Julgamos que na actual conjuntura não se torna necessário qualquer serviço de urgência conforme aquele que conhecemos nos hospitais que a têm. Nada o justifica (além de que não há meios!). Em primeiro lugar porque a rede de urgências no País é suficiente. Qualquer acidentado militar pode ser transportado para uma delas sem qualquer problema e sem acréscimo de custos.
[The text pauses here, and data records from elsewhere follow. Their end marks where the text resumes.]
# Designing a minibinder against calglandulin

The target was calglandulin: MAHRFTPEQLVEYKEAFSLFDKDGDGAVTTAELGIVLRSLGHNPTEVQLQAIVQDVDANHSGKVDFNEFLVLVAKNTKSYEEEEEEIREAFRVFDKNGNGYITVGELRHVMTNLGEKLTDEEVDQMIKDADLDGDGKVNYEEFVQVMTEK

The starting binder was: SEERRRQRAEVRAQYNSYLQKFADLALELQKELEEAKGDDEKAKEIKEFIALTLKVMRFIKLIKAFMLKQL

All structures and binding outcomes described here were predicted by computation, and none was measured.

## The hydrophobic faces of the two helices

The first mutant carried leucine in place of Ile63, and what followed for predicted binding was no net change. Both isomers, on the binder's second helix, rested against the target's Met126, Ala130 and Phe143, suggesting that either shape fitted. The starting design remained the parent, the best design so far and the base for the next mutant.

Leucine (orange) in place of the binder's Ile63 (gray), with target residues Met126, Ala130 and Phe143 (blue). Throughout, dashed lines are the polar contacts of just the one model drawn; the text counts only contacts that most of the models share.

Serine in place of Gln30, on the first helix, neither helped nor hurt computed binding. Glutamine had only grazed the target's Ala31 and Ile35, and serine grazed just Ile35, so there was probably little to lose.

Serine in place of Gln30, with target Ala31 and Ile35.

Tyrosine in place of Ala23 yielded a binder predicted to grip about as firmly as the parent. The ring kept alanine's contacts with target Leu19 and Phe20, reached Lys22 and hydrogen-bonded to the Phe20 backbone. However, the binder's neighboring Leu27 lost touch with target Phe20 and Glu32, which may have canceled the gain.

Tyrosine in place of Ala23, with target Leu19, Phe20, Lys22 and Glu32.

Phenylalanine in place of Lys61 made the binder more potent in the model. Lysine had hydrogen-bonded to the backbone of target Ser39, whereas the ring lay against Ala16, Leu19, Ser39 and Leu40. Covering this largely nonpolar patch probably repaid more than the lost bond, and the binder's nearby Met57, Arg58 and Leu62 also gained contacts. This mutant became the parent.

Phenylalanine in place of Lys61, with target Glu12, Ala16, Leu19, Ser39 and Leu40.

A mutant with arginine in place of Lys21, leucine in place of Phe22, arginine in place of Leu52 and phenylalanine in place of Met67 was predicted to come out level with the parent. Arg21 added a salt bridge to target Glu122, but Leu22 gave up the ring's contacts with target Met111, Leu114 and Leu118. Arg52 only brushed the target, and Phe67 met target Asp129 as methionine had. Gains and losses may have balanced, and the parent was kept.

Os hospitais militares, por seu lado, já dispõem de serviços de triagem que podem enviar rapidamente qualquer doente necessitado para uma urgência civil.
Em caso de crise ou guerra o caso pode mudar de figura, mas nessa altura todo o pessoal militar médico e de enfermagem fica mobilizado 24H por dia (adeus consultórios privados e duplo emprego…), e faz-se o que se tiver que fazer.
Ou seja, insistimos em arranjar problemas onde não os há… Onde os há, parece que ninguém quer saber. E problemas nos SSM, existem, fundamentalmente, a nível de recrutamento, formação e retenção de médicos e de enfermeiros; gestão das suas carreiras; na contratação de técnicos civis (não há dinheiro!), e na questão dos vencimentos. Por último, na harmoniosa integração dos SSM no todo militar.
E o que é mais trágico em tudo isto é que os chefes militares não se entendam em privado, e se antagonizem em público.
Eu que sou só TCor – e para alguns lerdo de entendimento – quer-me parecer que devia ser exactamente ao contrário.